Logs files are written to subdirectories of target/testkit-logs. The directory structure has a two level hierarchy identifying the test class (by its fully qualified name) and the test case (by its ID). It should be noted that the test results themselves (in particular the exception in case of failure) are still written to the standard JUnit/Surefire logs and that these logs should be consulted first. The test kit specific log files are only meant to provide additional information.

Each test case at least produces a 01-debug.log file with the messages that were logged (using JCL) at level DEBUG during the execution of the test case. In addition, depending on the components involved in the test, the test kit will produce the following logs (XX denotes a sequence number which is generated automatically):

XX-formatter.log
XX-builder.log

These files are produced when Axis2 test clients and endpoints are used. XX-formatter.log will contain the payload of an incoming message as seen by the MessageFormatter. XX-builder.log on the other hand will contain the payload of an outgoing message as produced by the Builder. Note that the number of log files depends on serveral factors, such as the MEP, whether the client or endpoint is Axis2 based or not and whether the transport chooses to use message builders and formatters or not.

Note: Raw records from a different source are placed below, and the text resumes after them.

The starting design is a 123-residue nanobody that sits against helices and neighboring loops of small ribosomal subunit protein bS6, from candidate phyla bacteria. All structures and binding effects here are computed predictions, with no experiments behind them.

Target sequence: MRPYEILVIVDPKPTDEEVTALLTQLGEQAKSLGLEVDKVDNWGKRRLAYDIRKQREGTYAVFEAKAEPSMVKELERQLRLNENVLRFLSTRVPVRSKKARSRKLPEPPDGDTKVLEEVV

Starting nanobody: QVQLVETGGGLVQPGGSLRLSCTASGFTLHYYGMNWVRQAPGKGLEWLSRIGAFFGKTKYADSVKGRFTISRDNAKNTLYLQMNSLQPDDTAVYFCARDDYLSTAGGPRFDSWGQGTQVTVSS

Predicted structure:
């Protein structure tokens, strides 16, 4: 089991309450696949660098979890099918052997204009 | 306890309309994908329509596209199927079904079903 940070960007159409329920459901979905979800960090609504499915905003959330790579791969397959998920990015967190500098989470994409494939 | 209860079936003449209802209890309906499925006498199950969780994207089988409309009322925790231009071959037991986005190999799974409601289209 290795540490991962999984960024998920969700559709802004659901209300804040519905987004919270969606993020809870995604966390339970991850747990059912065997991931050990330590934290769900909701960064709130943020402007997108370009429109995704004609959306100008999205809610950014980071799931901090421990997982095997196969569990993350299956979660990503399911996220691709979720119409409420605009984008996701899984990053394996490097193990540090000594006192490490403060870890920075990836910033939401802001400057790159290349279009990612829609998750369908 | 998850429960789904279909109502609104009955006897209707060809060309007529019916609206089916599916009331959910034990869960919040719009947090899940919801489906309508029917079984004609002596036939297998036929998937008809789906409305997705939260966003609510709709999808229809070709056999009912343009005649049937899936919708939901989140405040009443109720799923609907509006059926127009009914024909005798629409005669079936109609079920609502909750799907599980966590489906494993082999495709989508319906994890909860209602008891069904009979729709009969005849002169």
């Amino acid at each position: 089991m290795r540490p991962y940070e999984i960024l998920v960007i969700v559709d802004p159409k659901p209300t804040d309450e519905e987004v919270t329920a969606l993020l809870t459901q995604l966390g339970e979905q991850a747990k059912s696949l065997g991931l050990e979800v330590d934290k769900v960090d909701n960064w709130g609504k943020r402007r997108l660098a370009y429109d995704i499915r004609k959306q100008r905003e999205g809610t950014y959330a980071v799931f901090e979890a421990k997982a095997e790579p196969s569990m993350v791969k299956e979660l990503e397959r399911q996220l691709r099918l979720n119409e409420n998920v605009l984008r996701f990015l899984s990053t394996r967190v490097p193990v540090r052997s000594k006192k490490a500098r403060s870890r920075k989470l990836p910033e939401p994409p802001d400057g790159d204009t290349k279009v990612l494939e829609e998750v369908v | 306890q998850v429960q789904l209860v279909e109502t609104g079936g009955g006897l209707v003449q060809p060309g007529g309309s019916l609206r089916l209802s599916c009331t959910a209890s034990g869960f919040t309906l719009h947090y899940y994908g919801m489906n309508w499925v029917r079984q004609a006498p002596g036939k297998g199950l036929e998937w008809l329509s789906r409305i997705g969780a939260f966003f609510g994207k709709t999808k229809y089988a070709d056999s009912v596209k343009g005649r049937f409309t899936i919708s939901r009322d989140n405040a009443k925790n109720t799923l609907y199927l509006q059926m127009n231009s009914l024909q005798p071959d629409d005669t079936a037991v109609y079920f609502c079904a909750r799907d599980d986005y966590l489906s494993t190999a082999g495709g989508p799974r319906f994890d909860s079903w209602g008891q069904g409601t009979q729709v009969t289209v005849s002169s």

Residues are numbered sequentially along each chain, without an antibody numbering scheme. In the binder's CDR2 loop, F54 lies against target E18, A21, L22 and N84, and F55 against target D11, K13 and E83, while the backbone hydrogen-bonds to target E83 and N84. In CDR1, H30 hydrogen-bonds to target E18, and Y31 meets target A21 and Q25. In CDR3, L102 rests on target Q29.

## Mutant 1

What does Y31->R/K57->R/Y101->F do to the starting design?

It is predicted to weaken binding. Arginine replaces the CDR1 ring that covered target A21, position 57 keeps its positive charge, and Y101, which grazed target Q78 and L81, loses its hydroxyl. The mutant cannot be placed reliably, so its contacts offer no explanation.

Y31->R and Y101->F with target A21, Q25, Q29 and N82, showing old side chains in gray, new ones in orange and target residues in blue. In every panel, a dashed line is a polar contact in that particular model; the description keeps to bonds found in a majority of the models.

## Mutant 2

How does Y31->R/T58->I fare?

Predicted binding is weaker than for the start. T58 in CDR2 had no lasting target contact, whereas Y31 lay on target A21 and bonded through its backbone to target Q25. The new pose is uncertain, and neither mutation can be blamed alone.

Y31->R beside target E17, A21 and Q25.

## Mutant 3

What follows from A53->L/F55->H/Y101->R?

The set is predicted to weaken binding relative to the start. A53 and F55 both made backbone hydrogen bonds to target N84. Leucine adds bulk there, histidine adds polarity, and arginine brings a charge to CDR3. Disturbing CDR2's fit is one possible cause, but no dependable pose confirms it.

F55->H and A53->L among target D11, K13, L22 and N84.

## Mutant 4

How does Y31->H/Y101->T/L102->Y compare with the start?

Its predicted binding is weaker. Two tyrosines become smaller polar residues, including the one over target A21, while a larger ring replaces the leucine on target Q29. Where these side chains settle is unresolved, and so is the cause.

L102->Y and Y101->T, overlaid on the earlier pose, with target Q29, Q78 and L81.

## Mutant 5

These files provides extremely valuable information since it is very difficult to get this data using other debugging techniques. Note that the files are created by LogAspect which relies on Aspect/J to intercept calls to message formatters and builders. This will only work if the tests are run with the Aspect/J weaver.

XX-service-parameters.log

If the test case uses an Axis2 based endpoint, this file will contain the parameters of the AxisService implementing this endpoint. This information is useful since the service configuration is in general determined by different components involved in the test.